We posed a series of questions to the Government, to try and get justice for the families involved and assurances that the situation is now under control, but their responses were vague and wholly inadequate.
We’ve now filed Judicial Review proceedings to ensure the Government reckons with the multiple failures in their oversight of the Immensa lab.
We believe their failure to set up and enforce a proper system to monitor and supervise the accuracy of PCR testing at private labs like Immensa breaches both their duty to protect life under the NHS Act 2006 and the human rights of the thousands of people affected.
It took the Government almost a month to identify the issue and to stop sending PCR tests there. And they didn’t even announce what had happened or start contacting affected individuals until three days after that.
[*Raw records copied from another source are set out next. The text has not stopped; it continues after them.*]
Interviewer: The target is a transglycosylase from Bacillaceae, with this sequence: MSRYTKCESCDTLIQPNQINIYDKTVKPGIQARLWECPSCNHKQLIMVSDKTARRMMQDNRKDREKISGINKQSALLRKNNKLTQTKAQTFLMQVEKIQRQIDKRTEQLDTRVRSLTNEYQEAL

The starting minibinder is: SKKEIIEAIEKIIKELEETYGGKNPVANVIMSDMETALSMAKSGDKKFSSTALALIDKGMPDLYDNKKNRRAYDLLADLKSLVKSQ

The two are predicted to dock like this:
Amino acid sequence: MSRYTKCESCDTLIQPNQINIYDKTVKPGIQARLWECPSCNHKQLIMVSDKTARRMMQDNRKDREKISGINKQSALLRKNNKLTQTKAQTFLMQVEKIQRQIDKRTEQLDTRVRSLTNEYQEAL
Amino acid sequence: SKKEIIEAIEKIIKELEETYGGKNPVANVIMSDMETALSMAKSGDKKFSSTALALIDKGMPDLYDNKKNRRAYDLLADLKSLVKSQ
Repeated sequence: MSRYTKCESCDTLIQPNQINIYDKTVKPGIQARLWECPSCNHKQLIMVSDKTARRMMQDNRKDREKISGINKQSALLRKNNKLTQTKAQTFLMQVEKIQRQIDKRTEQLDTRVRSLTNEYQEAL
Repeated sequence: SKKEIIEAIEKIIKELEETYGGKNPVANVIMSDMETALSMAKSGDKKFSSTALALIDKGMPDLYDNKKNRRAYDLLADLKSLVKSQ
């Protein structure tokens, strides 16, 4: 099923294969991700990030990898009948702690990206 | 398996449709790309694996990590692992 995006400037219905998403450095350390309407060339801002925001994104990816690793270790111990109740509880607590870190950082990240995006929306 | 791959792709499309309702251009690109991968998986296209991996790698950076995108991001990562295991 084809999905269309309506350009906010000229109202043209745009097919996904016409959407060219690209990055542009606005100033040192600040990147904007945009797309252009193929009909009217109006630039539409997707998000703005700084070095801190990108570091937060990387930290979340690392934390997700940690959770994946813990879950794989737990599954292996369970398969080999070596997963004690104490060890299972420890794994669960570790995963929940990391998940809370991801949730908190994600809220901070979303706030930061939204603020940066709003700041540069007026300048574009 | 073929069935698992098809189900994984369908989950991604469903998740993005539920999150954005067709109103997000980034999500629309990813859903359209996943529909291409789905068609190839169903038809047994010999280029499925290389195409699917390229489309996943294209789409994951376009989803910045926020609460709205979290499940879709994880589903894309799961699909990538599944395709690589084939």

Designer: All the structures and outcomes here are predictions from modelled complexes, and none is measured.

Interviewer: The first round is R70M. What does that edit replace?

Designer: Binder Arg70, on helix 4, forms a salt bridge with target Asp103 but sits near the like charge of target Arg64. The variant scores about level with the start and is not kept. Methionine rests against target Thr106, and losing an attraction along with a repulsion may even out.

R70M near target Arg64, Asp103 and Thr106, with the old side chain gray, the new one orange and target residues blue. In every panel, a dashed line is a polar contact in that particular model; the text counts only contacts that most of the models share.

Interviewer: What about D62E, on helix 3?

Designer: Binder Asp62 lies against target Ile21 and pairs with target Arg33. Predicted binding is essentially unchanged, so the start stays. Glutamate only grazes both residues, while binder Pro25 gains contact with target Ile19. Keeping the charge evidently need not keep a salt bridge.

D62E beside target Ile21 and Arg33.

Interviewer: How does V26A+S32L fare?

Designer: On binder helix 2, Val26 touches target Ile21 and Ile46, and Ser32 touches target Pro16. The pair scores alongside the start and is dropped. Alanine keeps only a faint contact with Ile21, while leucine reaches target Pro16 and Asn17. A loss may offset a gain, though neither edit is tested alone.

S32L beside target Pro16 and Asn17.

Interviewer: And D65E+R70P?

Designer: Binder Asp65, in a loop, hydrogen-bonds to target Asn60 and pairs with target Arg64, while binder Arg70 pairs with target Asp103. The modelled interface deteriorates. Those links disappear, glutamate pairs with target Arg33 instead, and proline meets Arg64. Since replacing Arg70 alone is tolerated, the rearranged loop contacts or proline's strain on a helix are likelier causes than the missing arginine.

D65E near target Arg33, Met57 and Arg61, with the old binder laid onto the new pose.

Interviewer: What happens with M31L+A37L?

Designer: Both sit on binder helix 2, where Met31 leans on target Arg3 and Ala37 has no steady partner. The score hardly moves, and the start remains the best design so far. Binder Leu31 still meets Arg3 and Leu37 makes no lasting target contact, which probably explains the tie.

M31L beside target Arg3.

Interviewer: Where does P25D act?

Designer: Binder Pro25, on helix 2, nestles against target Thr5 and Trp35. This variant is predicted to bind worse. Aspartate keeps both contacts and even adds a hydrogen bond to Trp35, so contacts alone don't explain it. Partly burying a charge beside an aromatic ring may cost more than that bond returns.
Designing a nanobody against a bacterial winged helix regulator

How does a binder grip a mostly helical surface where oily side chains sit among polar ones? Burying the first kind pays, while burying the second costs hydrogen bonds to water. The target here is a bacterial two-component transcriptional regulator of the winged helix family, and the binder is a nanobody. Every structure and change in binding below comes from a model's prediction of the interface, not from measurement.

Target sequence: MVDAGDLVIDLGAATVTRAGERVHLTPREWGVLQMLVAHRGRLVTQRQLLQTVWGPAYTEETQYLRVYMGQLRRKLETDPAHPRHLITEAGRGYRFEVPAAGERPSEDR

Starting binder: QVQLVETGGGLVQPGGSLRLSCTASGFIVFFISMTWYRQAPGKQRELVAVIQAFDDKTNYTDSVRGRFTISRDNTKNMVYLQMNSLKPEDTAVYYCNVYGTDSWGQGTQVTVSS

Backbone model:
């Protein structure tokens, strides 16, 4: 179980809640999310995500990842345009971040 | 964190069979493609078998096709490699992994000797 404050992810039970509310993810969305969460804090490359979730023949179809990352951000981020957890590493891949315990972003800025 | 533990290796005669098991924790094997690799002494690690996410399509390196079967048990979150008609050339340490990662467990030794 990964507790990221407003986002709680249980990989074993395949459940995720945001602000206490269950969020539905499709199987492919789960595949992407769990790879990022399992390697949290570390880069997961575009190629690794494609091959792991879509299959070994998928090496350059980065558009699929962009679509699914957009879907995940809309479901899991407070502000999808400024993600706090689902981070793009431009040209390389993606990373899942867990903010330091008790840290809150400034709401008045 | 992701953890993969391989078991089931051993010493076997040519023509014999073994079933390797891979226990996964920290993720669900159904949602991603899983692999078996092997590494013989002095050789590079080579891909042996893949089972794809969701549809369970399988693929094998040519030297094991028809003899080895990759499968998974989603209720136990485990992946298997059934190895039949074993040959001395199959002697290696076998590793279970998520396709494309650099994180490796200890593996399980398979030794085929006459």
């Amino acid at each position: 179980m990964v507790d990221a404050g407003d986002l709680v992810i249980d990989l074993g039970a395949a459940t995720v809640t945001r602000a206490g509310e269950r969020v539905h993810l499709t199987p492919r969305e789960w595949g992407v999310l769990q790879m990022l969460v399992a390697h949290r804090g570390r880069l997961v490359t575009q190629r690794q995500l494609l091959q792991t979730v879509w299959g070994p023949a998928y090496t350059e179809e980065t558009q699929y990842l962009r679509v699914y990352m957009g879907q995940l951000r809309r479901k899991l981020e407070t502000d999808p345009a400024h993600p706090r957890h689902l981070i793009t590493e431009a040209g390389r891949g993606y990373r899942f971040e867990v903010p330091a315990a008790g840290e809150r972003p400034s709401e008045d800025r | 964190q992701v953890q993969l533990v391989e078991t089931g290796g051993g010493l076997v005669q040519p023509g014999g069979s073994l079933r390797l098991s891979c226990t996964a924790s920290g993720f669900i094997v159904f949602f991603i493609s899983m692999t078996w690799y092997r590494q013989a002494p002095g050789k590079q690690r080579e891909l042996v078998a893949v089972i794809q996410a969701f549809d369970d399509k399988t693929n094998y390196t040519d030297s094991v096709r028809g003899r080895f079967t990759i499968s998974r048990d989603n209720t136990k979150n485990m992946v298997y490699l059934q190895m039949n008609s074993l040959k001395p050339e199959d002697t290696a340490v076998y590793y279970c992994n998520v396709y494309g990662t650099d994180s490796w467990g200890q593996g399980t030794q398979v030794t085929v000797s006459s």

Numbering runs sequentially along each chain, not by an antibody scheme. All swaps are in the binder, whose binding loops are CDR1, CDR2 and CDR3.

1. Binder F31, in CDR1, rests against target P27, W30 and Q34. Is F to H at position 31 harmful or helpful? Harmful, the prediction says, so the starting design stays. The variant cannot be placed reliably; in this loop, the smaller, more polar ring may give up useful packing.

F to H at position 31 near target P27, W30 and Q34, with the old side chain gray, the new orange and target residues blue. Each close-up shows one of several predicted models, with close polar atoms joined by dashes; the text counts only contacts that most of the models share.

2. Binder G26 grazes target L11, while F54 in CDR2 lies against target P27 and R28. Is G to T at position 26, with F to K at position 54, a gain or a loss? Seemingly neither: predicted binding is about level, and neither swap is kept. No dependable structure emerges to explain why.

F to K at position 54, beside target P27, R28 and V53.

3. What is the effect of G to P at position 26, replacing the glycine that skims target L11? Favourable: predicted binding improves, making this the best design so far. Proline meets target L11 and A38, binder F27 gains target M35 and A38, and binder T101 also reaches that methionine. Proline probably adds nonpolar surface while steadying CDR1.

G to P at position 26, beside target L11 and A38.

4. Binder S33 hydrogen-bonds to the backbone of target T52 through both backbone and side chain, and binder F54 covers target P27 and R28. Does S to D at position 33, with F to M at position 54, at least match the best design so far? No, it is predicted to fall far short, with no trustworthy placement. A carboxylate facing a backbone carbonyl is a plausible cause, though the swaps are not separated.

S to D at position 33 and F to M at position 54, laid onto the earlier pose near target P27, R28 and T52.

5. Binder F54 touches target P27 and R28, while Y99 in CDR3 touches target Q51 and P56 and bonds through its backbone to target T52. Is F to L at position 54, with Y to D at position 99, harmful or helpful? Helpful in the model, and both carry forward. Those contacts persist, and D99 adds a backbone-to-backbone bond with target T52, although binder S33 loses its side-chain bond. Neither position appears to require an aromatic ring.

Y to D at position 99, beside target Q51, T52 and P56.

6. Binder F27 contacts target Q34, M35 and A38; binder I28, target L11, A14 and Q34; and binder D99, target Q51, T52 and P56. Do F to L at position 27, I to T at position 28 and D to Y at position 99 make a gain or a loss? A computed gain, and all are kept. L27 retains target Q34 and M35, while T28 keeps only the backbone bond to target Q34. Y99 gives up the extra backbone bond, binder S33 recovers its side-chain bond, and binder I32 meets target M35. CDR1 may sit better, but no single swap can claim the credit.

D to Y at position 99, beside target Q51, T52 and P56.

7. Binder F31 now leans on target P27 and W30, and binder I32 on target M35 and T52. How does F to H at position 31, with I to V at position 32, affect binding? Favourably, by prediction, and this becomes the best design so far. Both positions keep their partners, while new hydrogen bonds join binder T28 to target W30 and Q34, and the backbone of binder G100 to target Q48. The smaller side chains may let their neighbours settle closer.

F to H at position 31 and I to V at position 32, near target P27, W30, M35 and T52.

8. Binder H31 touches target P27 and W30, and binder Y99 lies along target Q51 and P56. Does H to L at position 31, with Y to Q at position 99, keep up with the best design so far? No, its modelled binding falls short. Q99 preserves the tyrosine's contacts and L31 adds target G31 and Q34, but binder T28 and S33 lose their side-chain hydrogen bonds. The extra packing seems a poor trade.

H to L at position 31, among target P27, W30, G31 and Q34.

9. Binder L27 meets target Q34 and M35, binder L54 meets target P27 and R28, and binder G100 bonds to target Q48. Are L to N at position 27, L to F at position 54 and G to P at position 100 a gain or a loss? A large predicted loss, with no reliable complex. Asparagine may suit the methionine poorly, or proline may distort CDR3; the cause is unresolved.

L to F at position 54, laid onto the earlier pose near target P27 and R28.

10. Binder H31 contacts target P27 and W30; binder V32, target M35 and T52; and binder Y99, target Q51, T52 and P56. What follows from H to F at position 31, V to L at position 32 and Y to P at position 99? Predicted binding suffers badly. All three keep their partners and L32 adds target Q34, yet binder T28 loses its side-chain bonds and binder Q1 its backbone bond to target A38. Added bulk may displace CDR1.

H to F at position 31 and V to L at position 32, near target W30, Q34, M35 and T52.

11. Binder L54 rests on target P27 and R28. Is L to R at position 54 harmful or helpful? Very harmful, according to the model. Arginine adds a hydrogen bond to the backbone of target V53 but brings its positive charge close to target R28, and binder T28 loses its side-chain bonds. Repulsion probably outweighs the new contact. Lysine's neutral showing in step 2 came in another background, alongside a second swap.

It’s hard to say just how much further the virus spread in that time, but the effects of this mismanagement are potentially huge. As far as we know the Government hasn’t actually investigated or confirmed the true number. Professor Deepti Gurdasani, a senior lecturer in epidemiology at Queen Mary University, estimates that the false negatives may have caused up to 200,000 further Covid-19 infections, and more than 1,000 avoidable deaths.
Many of the people given false negative PCR results have been left deeply distressed. One woman told us that, without a positive PCR result, she missed out on support that she’d otherwise have been entitled to: “I couldn’t believe it when I got the message from Test and Trace. I was so angry. I am 71 years old, and I was completely on my own. I could have died in my flat and no one would have known.”
We’re asking the Court to compel the Government to put in place proper safety checks at private labs to prevent this ever happening again and to acknowledge that people’s human rights were breached. We will keep you updated.